Items from a dataset:
▼

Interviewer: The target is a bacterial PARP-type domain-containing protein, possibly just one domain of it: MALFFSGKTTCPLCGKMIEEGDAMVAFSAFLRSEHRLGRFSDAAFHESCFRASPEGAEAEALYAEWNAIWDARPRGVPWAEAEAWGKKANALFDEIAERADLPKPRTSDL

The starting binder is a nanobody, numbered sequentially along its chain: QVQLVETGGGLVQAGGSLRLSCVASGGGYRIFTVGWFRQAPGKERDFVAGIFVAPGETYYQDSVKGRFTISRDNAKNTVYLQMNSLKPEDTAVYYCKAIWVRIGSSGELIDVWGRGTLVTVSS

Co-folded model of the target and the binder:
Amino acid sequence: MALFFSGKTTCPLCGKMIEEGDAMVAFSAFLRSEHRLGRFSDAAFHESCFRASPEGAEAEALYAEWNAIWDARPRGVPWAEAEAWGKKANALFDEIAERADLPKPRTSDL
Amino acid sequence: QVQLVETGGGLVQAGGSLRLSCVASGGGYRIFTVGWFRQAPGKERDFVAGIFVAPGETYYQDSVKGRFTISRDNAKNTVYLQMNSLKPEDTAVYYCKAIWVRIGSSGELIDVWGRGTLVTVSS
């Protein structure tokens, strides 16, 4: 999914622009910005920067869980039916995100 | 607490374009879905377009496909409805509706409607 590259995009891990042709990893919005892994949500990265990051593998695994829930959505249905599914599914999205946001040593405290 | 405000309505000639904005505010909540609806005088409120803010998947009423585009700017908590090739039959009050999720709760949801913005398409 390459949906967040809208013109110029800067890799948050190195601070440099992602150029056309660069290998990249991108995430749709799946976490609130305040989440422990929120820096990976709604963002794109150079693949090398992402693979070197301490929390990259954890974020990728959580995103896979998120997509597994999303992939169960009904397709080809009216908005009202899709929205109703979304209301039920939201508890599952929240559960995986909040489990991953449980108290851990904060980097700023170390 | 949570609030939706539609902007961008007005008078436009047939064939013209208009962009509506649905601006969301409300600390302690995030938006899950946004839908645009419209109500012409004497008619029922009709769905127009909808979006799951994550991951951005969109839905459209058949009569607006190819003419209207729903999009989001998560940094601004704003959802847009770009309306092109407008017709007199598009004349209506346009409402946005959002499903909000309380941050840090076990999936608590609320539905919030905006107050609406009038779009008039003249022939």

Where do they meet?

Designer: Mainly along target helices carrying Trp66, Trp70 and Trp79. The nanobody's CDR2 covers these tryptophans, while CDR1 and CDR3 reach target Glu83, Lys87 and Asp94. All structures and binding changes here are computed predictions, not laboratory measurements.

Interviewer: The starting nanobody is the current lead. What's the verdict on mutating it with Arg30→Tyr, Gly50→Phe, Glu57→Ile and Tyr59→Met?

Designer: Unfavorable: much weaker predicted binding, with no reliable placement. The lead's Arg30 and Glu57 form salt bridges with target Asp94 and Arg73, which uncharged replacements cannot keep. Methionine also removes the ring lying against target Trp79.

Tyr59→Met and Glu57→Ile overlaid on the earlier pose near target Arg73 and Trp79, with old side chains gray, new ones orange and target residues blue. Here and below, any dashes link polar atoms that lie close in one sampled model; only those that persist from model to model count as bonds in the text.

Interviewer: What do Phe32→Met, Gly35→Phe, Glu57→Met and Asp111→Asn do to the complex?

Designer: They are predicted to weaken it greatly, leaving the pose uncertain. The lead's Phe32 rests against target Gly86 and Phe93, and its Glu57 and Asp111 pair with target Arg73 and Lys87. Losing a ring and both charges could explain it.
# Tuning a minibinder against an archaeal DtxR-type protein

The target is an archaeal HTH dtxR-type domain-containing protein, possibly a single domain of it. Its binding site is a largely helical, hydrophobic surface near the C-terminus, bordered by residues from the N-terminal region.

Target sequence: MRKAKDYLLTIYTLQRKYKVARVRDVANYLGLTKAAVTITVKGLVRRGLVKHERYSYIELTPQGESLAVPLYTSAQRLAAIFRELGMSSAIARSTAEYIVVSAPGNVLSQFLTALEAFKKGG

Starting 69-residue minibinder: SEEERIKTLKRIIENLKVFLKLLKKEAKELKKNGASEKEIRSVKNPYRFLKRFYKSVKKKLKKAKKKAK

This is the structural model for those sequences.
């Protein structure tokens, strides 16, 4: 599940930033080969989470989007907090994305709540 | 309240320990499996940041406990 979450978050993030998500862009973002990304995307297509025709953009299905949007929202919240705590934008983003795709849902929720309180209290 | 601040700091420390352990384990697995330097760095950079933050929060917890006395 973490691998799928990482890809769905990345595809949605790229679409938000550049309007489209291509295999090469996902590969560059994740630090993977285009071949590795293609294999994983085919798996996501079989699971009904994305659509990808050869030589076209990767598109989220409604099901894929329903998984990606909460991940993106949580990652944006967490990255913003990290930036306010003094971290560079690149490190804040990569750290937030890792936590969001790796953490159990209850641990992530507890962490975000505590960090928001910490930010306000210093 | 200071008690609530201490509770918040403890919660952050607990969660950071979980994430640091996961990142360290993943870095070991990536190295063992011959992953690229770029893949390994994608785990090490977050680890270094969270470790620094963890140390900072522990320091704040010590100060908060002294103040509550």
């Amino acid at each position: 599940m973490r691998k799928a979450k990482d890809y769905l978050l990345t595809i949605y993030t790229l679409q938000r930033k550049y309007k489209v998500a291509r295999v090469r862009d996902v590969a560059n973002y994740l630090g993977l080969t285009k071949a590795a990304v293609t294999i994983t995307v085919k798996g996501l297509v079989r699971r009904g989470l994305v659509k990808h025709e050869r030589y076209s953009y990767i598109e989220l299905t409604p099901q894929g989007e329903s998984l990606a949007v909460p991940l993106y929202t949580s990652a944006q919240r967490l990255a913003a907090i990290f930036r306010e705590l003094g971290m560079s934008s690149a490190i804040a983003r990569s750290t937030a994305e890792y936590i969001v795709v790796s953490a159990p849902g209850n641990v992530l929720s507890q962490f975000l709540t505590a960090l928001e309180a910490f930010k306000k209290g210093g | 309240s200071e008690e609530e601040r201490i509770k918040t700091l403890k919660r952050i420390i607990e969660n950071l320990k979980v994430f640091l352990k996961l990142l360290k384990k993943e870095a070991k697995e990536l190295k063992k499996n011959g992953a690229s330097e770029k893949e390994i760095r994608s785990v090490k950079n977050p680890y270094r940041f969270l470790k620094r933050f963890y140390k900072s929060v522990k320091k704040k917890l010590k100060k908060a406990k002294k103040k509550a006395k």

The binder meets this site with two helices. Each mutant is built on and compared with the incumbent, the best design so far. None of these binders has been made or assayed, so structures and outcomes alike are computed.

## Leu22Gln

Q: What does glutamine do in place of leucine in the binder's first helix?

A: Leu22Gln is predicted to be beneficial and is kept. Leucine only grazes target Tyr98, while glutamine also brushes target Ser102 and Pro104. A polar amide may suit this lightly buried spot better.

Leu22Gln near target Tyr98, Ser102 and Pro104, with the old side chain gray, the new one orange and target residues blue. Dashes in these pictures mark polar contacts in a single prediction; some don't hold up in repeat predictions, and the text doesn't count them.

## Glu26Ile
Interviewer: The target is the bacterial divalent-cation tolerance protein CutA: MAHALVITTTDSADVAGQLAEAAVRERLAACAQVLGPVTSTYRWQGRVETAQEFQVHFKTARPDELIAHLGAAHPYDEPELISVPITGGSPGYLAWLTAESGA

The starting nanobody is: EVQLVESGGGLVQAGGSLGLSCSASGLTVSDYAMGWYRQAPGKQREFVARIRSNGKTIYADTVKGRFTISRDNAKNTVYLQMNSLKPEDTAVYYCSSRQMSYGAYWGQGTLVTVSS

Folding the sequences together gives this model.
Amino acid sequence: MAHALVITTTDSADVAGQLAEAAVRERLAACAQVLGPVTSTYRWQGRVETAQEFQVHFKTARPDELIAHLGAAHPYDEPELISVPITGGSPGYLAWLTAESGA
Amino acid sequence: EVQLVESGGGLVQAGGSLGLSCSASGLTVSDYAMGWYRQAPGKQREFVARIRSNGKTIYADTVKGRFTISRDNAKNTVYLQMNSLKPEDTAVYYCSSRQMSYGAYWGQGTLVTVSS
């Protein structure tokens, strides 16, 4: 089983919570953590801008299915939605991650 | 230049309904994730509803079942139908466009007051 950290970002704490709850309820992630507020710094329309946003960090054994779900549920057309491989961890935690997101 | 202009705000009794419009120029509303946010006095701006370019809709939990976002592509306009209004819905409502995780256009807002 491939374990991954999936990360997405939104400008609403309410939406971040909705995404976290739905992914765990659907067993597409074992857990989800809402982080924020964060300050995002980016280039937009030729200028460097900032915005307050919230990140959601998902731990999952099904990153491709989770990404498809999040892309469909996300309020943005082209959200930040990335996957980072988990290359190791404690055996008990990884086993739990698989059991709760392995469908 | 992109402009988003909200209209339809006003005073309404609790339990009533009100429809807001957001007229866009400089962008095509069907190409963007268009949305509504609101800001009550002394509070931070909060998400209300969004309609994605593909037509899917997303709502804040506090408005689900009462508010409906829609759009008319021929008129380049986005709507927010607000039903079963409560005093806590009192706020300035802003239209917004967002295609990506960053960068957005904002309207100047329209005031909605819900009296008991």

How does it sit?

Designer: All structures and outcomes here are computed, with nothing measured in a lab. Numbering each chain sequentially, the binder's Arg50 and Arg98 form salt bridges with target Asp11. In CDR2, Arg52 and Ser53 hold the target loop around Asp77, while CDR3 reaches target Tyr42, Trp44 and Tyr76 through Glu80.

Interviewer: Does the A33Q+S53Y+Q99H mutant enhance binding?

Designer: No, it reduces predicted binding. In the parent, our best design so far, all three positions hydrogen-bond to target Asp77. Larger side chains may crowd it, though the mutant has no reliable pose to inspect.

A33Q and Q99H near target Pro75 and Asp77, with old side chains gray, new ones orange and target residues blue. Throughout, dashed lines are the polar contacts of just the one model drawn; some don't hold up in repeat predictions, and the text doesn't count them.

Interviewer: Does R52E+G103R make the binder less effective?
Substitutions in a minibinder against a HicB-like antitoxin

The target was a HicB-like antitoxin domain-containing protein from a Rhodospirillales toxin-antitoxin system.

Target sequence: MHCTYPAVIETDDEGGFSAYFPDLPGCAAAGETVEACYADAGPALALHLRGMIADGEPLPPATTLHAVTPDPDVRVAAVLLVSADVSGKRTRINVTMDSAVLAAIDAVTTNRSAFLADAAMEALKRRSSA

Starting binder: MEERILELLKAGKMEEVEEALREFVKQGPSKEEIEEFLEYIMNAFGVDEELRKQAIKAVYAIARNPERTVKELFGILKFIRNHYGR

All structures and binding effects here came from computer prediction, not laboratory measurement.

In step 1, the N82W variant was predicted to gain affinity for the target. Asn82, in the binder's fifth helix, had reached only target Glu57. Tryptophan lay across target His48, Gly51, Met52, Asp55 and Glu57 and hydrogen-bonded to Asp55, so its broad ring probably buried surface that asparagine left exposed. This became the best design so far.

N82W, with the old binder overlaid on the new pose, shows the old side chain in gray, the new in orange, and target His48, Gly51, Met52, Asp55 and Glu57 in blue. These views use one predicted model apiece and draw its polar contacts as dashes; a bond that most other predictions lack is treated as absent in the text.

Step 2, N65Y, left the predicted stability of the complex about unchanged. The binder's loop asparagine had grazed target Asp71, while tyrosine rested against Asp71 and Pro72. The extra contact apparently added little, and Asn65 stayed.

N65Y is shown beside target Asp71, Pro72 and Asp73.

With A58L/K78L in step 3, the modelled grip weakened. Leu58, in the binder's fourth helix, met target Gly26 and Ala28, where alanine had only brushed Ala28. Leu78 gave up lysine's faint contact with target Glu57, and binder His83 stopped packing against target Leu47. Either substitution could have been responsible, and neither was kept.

▲

● **ASSIGNED TASK**:
Return exactly, and only, the lines above starting at the line that contains "Where do they meet?" and ending at the line that contains "Interviewer: The starting".

● **EXPECTED ANSWER**:
Where do they meet?

Designer: Mainly along target helices carrying Trp66, Trp70 and Trp79. The nanobody's CDR2 covers these tryptophans, while CDR1 and CDR3 reach target Glu83, Lys87 and Asp94. All structures and binding changes here are computed predictions, not laboratory measurements.

Interviewer: The starting nanobody is the current lead. What's the verdict on mutating it with Arg30→Tyr, Gly50→Phe, Glu57→Ile and Tyr59→Met?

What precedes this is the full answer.